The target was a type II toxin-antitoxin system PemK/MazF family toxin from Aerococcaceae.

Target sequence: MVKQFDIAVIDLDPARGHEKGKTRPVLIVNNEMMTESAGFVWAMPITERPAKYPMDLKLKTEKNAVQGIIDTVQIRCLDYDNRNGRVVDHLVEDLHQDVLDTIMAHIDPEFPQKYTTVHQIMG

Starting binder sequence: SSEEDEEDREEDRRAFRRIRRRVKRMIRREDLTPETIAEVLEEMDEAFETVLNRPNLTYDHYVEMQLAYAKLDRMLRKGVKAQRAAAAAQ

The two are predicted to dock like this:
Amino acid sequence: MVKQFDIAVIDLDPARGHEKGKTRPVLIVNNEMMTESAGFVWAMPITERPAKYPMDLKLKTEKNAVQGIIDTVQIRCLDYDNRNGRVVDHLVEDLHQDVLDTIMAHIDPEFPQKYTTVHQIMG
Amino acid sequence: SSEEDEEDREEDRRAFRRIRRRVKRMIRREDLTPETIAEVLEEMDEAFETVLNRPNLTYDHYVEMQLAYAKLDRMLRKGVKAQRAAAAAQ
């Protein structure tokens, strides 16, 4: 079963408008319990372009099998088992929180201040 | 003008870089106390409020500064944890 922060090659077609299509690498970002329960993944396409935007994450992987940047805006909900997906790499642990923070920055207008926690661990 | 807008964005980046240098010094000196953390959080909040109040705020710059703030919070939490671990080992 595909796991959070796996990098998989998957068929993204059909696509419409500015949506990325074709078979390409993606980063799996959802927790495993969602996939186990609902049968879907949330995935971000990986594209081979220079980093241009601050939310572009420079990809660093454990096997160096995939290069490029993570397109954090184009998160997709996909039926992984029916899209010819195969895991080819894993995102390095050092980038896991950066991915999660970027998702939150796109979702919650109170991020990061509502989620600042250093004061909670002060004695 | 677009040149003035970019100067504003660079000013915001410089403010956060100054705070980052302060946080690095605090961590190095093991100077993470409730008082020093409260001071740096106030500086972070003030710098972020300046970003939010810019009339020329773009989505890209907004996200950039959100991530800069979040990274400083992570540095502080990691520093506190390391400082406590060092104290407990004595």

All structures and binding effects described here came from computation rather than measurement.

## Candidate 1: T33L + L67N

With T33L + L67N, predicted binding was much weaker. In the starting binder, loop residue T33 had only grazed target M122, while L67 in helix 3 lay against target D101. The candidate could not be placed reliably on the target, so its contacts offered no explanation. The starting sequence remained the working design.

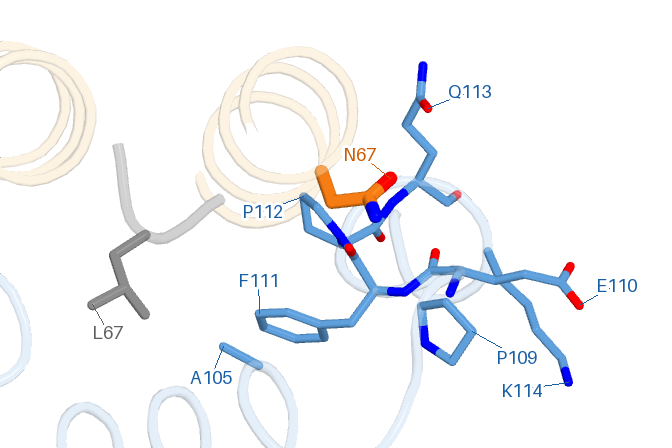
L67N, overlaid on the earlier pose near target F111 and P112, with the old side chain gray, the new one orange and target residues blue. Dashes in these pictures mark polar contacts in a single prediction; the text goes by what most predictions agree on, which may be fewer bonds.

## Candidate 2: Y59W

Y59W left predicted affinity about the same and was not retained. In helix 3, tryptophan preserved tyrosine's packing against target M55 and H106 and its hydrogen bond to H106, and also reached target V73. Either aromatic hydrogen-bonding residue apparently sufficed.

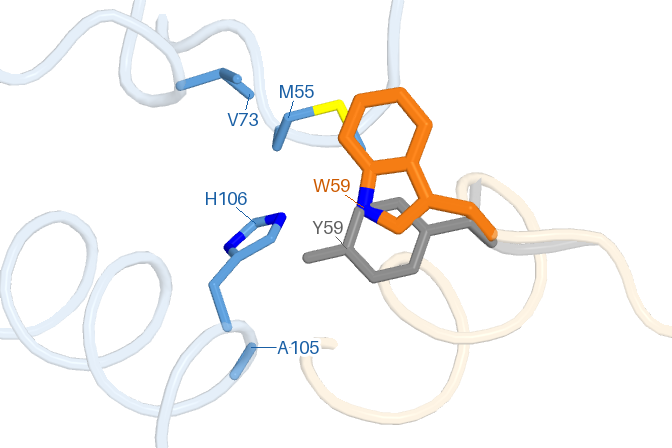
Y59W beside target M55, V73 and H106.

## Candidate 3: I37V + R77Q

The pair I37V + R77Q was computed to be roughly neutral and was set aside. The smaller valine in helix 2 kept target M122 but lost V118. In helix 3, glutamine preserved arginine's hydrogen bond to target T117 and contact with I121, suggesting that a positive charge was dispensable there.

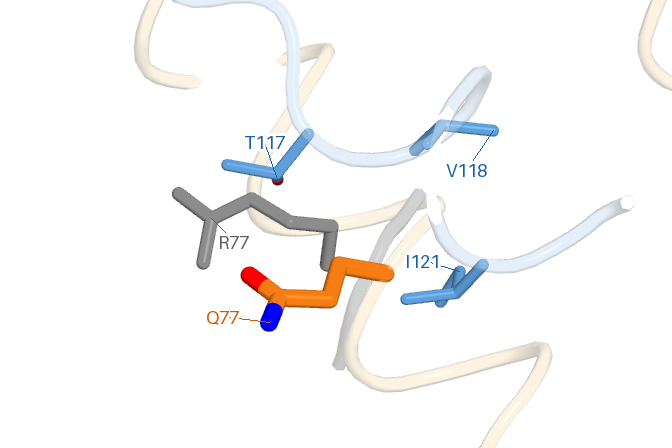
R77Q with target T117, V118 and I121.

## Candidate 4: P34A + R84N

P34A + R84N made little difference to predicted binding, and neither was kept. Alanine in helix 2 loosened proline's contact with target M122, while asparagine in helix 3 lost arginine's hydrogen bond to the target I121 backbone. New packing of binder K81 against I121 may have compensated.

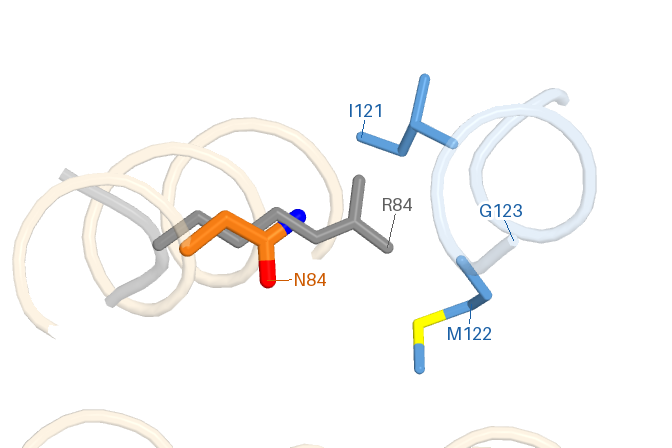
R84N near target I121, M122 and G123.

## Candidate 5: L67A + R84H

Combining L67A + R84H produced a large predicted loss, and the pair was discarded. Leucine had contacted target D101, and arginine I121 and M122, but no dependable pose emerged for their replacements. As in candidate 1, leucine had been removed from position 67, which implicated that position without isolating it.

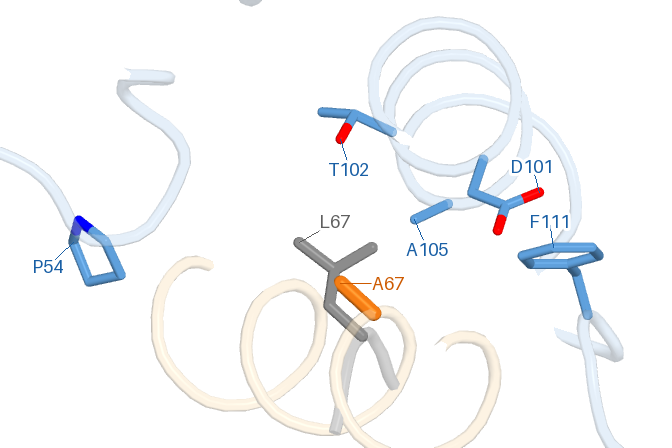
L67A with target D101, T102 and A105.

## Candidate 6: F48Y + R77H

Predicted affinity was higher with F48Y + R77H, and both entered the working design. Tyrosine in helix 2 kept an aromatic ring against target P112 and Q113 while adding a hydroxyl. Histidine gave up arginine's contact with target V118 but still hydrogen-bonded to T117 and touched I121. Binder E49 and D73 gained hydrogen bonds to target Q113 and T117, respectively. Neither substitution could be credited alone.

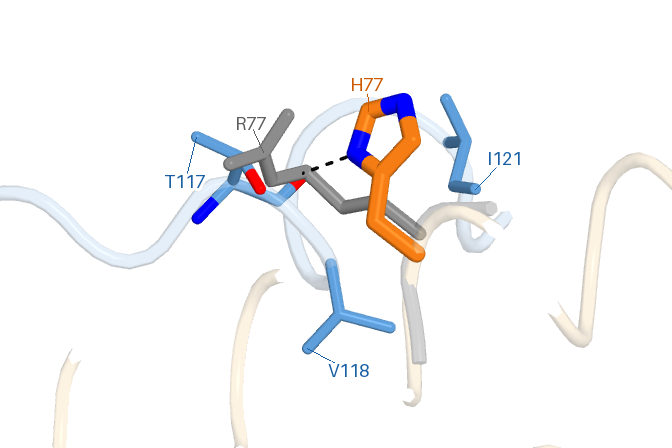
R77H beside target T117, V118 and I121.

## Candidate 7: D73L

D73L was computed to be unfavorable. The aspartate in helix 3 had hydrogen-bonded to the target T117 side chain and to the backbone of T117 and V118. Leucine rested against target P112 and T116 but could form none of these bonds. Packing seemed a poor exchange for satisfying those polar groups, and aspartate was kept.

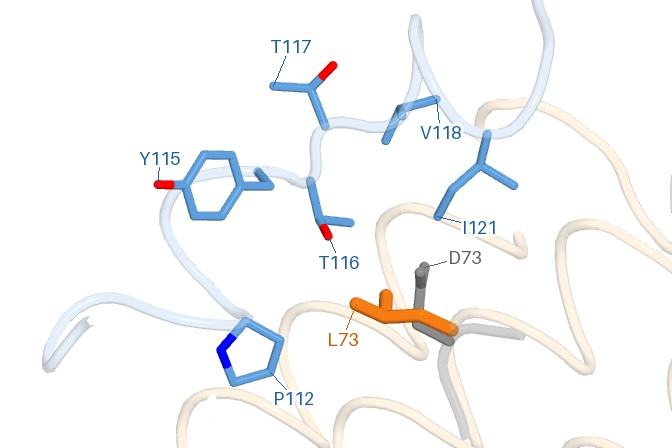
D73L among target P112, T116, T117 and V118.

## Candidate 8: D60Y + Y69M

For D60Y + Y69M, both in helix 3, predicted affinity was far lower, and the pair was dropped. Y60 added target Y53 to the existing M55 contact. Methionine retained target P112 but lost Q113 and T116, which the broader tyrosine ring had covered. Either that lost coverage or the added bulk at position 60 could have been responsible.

※ ※ ※

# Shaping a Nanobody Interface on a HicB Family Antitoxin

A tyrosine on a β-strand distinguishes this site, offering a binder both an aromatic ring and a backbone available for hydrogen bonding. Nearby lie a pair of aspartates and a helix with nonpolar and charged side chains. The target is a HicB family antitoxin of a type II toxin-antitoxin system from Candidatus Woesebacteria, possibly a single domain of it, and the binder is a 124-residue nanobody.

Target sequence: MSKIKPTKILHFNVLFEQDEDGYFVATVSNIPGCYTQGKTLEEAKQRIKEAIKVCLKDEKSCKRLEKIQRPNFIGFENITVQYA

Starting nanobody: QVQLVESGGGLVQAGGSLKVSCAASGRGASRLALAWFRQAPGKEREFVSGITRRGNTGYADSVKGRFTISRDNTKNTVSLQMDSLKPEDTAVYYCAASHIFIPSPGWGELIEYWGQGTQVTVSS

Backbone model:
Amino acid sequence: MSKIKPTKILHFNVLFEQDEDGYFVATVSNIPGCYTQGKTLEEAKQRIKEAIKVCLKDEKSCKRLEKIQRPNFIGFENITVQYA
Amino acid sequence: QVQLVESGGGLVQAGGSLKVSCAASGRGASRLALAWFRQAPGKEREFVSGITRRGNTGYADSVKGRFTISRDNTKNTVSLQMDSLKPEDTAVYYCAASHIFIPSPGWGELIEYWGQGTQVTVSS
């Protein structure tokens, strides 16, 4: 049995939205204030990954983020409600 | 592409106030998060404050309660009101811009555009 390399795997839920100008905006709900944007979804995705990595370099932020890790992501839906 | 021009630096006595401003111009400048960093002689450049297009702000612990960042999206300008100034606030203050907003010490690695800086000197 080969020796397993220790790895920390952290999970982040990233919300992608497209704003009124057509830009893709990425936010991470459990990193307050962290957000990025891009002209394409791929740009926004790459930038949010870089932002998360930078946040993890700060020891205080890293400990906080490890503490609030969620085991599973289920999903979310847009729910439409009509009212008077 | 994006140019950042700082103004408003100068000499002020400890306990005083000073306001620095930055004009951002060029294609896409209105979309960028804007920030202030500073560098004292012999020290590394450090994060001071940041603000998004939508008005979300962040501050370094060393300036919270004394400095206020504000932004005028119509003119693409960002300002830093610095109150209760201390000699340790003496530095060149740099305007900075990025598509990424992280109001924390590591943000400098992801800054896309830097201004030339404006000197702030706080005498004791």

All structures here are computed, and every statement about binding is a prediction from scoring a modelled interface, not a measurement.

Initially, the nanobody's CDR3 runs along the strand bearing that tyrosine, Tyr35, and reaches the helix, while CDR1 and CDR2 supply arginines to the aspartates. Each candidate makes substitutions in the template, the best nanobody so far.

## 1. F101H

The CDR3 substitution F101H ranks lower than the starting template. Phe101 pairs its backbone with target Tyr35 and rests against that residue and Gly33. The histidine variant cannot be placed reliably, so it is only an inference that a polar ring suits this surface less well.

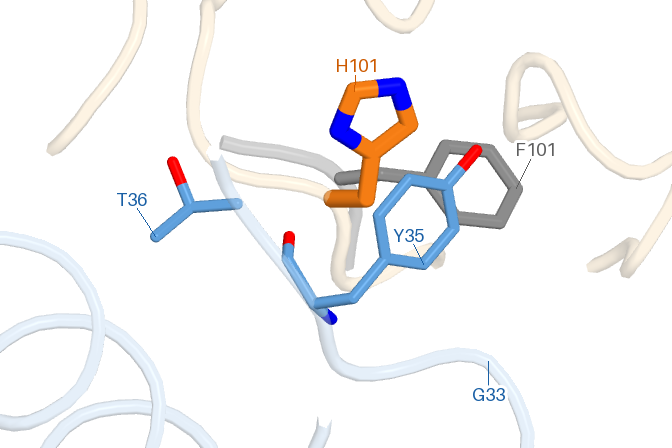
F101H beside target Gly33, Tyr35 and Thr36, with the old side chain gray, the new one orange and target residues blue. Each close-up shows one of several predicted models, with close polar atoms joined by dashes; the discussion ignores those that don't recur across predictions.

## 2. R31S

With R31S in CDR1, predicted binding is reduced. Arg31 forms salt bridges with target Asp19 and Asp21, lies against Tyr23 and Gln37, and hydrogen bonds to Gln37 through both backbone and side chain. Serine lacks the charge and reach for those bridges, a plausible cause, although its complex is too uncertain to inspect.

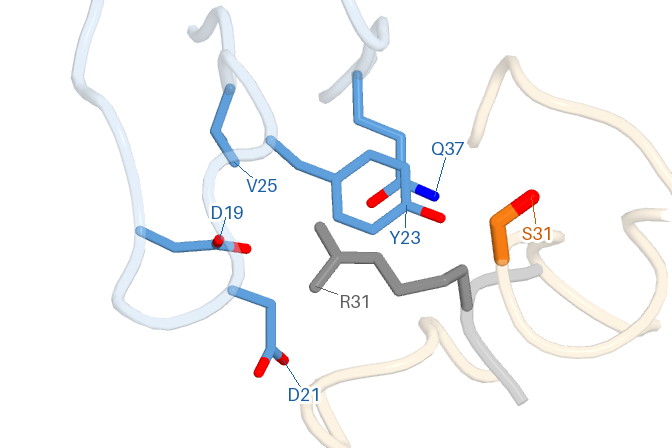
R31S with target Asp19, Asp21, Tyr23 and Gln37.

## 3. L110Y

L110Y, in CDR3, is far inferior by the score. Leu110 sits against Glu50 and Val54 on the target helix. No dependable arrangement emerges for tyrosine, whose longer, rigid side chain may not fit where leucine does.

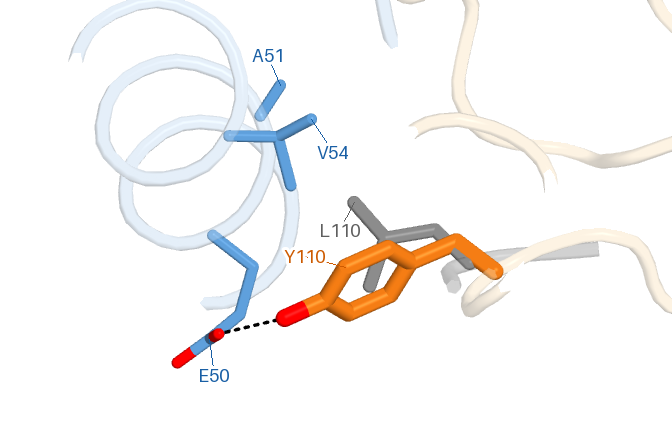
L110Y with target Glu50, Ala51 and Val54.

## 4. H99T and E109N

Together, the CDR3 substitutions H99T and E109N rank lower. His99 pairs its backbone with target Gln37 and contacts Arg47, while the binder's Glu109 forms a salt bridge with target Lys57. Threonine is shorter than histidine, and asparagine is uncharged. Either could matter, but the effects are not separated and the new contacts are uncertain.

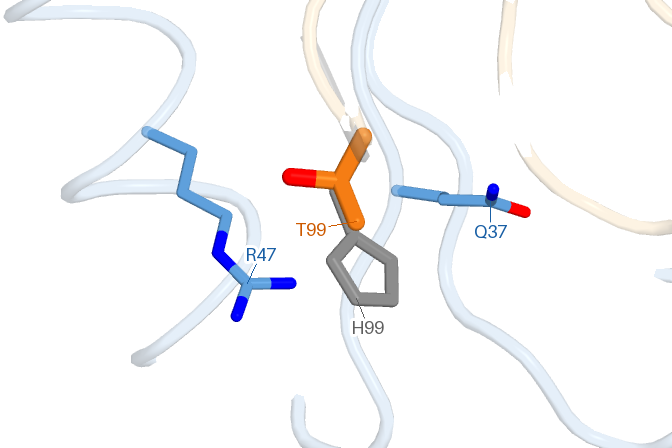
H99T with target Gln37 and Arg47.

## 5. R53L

※ ※ ※

## WHAT THE TASK REQUIRES:
Give back exactly, and solely, the section of the data above bounded by the line containing "L67N, overlaid on" and the line containing "The pair I37V", both bounding lines included and pictures omitted.

## RESPONSE BELOW:
L67N, overlaid on the earlier pose near target F111 and P112, with the old side chain gray, the new one orange and target residues blue. Dashes in these pictures mark polar contacts in a single prediction; the text goes by what most predictions agree on, which may be fewer bonds.

## Candidate 2: Y59W

Y59W left predicted affinity about the same and was not retained. In helix 3, tryptophan preserved tyrosine's packing against target M55 and H106 and its hydrogen bond to H106, and also reached target V73. Either aromatic hydrogen-bonding residue apparently sufficed.

Y59W beside target M55, V73 and H106.

## Candidate 3: I37V + R77Q

The pair I37V + R77Q was computed to be roughly neutral and was set aside. The smaller valine in helix 2 kept target M122 but lost V118. In helix 3, glutamine preserved arginine's hydrogen bond to target T117 and contact with I121, suggesting that a positive charge was dispensable there.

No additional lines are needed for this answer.